YOUR GOAL: Each and every line below goes into your answer unchanged, but leave out the images.

RECORDS FOR THE EXERCISE:
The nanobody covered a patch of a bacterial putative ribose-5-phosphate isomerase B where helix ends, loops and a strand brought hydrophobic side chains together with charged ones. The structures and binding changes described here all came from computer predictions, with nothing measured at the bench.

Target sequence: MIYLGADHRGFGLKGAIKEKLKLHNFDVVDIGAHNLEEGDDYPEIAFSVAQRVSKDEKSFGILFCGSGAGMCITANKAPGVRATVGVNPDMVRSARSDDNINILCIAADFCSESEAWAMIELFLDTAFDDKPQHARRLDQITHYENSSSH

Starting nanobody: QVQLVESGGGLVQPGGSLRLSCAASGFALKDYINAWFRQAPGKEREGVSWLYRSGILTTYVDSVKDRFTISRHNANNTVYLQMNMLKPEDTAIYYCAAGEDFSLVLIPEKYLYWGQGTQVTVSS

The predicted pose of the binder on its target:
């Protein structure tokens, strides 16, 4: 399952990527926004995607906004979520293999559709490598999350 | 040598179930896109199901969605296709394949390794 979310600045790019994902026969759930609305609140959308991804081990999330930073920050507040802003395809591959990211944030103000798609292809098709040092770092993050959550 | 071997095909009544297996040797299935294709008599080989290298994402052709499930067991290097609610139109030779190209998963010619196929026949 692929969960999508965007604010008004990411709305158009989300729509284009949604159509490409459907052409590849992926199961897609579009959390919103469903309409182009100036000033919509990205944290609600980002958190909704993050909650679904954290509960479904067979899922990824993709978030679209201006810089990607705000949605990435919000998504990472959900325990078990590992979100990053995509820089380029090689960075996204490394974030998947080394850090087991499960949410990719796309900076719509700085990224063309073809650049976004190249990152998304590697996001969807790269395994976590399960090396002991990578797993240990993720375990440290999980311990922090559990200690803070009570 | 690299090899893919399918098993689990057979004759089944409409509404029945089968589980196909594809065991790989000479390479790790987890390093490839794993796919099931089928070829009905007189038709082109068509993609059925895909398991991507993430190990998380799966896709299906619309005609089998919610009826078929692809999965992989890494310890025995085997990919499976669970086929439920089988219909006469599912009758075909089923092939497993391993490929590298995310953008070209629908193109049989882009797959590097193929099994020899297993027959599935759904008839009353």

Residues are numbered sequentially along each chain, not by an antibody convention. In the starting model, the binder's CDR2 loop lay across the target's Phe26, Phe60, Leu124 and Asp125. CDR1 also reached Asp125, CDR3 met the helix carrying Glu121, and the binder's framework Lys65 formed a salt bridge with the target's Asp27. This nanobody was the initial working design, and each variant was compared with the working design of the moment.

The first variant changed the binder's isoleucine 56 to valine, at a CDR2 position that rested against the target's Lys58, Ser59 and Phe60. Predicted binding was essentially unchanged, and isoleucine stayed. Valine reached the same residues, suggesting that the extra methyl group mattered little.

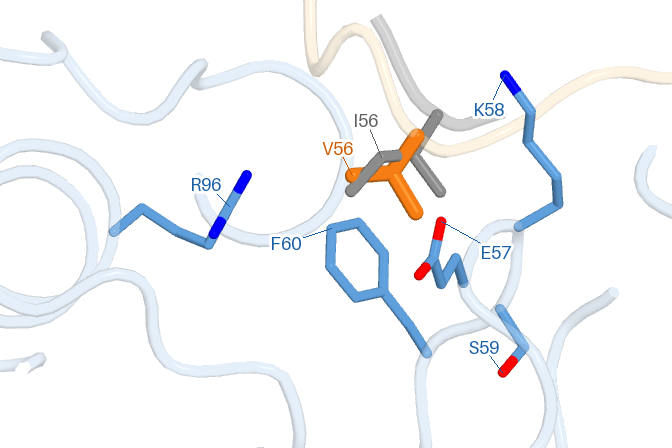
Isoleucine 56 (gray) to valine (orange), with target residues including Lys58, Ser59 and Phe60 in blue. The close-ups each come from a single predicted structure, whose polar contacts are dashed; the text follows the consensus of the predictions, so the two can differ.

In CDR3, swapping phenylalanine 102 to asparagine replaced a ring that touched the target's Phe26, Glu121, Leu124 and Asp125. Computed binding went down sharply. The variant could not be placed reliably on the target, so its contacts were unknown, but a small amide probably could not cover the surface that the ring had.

ANSWER SPACE:
The nanobody covered a patch of a bacterial putative ribose-5-phosphate isomerase B where helix ends, loops and a strand brought hydrophobic side chains together with charged ones. The structures and binding changes described here all came from computer predictions, with nothing measured at the bench.

Target sequence: MIYLGADHRGFGLKGAIKEKLKLHNFDVVDIGAHNLEEGDDYPEIAFSVAQRVSKDEKSFGILFCGSGAGMCITANKAPGVRATVGVNPDMVRSARSDDNINILCIAADFCSESEAWAMIELFLDTAFDDKPQHARRLDQITHYENSSSH

Starting nanobody: QVQLVESGGGLVQPGGSLRLSCAASGFALKDYINAWFRQAPGKEREGVSWLYRSGILTTYVDSVKDRFTISRHNANNTVYLQMNMLKPEDTAIYYCAAGEDFSLVLIPEKYLYWGQGTQVTVSS

The predicted pose of the binder on its target:
């Protein structure tokens, strides 16, 4: 399952990527926004995607906004979520293999559709490598999350 | 040598179930896109199901969605296709394949390794 979310600045790019994902026969759930609305609140959308991804081990999330930073920050507040802003395809591959990211944030103000798609292809098709040092770092993050959550 | 071997095909009544297996040797299935294709008599080989290298994402052709499930067991290097609610139109030779190209998963010619196929026949 692929969960999508965007604010008004990411709305158009989300729509284009949604159509490409459907052409590849992926199961897609579009959390919103469903309409182009100036000033919509990205944290609600980002958190909704993050909650679904954290509960479904067979899922990824993709978030679209201006810089990607705000949605990435919000998504990472959900325990078990590992979100990053995509820089380029090689960075996204490394974030998947080394850090087991499960949410990719796309900076719509700085990224063309073809650049976004190249990152998304590697996001969807790269395994976590399960090396002991990578797993240990993720375990440290999980311990922090559990200690803070009570 | 690299090899893919399918098993689990057979004759089944409409509404029945089968589980196909594809065991790989000479390479790790987890390093490839794993796919099931089928070829009905007189038709082109068509993609059925895909398991991507993430190990998380799966896709299906619309005609089998919610009826078929692809999965992989890494310890025995085997990919499976669970086929439920089988219909006469599912009758075909089923092939497993391993490929590298995310953008070209629908193109049989882009797959590097193929099994020899297993027959599935759904008839009353």

Residues are numbered sequentially along each chain, not by an antibody convention. In the starting model, the binder's CDR2 loop lay across the target's Phe26, Phe60, Leu124 and Asp125. CDR1 also reached Asp125, CDR3 met the helix carrying Glu121, and the binder's framework Lys65 formed a salt bridge with the target's Asp27. This nanobody was the initial working design, and each variant was compared with the working design of the moment.

The first variant changed the binder's isoleucine 56 to valine, at a CDR2 position that rested against the target's Lys58, Ser59 and Phe60. Predicted binding was essentially unchanged, and isoleucine stayed. Valine reached the same residues, suggesting that the extra methyl group mattered little.

Isoleucine 56 (gray) to valine (orange), with target residues including Lys58, Ser59 and Phe60 in blue. The close-ups each come from a single predicted structure, whose polar contacts are dashed; the text follows the consensus of the predictions, so the two can differ.

In CDR3, swapping phenylalanine 102 to asparagine replaced a ring that touched the target's Phe26, Glu121, Leu124 and Asp125. Computed binding went down sharply. The variant could not be placed reliably on the target, so its contacts were unknown, but a small amide probably could not cover the surface that the ring had.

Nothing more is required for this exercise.